Especially the last point in the second excerpt was the issue.
I'm shocked your lawyers had an issue with a company stating they don't want to be held liable if they're somehow hacked and start sending out malware.
AKA the CCleaner clause. Did Piriform get sued over that incident?
Although as TablePlus worded it, it comes across like they want to be able to intentionally add malware to their software and get away with it. I'm no lawyer so I'm not sure how feasible it would be to add a "due to circumstances outside our control" subclause of some kind.
Wow. Is that common? It seems a little unusual to explicitly call these things out. But I can't say a typically read a lot of EULAs, either, so I don't know.
IANAL but I really don’t see anything problematic here, it’s all standard boilerplate digitally distributed software stuff. Maybe he thought the ownership clause was a little too broad?
My wife is an attorney and if there is ONE thing she wishes she could make everyone understand it's that there is no such thing as a "standard" or "boilerplate" legal document.
Ofcourse there is; multiple times have I gotten documents via-via that were identical to docs I received before and the lawyers billed hours for that copy/paste work making it sound, like your wife, that it is custom and a lot of work. It can be Ofcourse, but most, even complex company documents I have signed (and that's 100s) are indeed boilerplate and the lawyers are scammers trying to bill hours for 'writing' them. If they would say '$1000 - boilerplate document (c) OurFirm' that would be fine, but making out it took days to make while it is exactly boilerplate/template with changed names is what all lawyers (at least the Corp ones we deal with) do (and they also spend > 1 week delivering these templates because 'so much work') but it is a scam imho. Akin to me selling a software application and charging all buyers 1000 hours and deliver it after 2 months instead of a license and an immediate download.
Obviously ymmv and I might have just encountered crappy ones, but 100s of signed legal docs in my career from at least 30 different lawyers show me that actually 95% is boilerplate of the docs we get.
But you're just proving my point: if 95% is boilerplate, 5% is not.

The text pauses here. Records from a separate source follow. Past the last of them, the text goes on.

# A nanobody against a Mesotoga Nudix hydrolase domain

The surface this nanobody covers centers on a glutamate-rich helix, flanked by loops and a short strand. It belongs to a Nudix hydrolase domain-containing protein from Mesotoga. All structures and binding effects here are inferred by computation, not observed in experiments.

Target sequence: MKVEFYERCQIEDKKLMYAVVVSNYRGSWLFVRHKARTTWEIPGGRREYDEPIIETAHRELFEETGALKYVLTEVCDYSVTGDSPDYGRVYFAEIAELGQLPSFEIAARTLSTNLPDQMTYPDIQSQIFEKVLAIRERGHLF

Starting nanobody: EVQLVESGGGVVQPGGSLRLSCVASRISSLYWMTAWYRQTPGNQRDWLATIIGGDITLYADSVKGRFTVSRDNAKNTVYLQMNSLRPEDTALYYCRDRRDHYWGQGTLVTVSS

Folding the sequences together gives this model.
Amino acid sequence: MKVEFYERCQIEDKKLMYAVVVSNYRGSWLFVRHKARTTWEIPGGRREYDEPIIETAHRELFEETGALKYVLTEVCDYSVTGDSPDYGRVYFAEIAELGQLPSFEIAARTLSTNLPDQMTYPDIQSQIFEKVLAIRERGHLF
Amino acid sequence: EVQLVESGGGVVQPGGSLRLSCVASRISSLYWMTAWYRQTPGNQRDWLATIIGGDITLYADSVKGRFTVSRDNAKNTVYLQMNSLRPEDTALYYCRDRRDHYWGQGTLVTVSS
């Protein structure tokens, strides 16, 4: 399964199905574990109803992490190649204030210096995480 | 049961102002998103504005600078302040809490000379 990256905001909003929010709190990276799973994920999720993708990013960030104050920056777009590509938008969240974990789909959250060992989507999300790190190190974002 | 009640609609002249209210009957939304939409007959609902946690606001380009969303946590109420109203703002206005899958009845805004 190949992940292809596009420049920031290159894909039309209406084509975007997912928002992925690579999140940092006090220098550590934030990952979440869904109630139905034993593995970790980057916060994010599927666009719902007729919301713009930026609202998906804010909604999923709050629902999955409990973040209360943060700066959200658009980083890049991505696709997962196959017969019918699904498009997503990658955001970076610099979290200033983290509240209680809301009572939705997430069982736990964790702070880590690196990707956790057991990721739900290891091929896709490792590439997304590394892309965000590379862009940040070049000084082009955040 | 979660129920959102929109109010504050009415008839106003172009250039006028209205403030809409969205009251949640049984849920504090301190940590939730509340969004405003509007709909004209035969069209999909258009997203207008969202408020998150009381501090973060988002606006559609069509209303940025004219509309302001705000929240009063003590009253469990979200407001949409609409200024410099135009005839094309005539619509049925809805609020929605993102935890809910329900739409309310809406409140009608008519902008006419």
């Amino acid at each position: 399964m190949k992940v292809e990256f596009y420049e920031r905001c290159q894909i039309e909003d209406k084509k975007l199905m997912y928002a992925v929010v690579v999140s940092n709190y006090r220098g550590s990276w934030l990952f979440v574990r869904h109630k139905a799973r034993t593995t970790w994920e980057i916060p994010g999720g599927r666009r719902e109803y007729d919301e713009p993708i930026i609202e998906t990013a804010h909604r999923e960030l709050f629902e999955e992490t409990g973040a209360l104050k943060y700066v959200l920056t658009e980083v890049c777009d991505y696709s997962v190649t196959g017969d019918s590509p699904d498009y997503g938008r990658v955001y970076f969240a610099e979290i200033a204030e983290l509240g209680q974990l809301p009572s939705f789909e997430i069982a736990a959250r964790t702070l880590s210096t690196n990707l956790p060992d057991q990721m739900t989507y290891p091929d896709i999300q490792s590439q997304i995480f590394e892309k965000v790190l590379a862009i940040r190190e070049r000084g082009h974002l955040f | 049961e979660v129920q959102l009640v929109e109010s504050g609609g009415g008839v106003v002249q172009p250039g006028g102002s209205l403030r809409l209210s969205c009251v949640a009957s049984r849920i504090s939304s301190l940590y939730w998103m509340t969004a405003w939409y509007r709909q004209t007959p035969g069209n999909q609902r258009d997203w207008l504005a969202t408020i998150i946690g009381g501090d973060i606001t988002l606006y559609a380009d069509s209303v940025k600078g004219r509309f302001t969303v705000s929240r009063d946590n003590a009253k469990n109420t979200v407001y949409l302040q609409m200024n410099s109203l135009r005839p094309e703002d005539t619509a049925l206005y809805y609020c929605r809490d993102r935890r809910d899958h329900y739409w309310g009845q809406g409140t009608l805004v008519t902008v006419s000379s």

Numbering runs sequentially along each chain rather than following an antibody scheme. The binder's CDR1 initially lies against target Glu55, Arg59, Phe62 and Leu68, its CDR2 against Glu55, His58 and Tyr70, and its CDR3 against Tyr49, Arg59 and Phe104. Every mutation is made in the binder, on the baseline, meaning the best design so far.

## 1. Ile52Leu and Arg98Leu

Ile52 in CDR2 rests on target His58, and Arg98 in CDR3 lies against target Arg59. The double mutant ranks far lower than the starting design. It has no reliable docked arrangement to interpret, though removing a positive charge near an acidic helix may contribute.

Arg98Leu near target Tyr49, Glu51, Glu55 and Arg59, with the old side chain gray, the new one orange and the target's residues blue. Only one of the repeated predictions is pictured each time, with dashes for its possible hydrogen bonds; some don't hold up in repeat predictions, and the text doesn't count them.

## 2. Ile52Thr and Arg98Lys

Plus you have to consider the circumstances. The same exact document might have vastly different ramifications depending on what else is involved - the work, product, other parties, etc.
I'm very happy for folks who haven't run into issues by not using a lawyer. But having had documents reviewed and realizing that things are pretty much never what they appear on the surface to a layman, I would never consider signing a legal document without having it reviewed by a lawyer. Nor would I assume some "boilerplate" document is going to cover what I, as a non-lawyer, assume it will.
I did not mean that of the documents 5% of every document was custom: I mean that of the say 100 docs I signed, 5 were not just standard out of the drawer with only the parties changed.
Disclaimer here is that I am not from the US and as I understand legal things are different there: many things were you get sued over in the Netherlands where the contracts could be an issue in the US, are basically laughed out of court here in NL. Anecdotal; someone tried to sue us for damages because there was a misspelling in a contract with him. The judge told him literally to not waste his time as the intention was clear. Also indirect damages are not taken very seriously here (and should be nowhere imho, but I hear they are in the US).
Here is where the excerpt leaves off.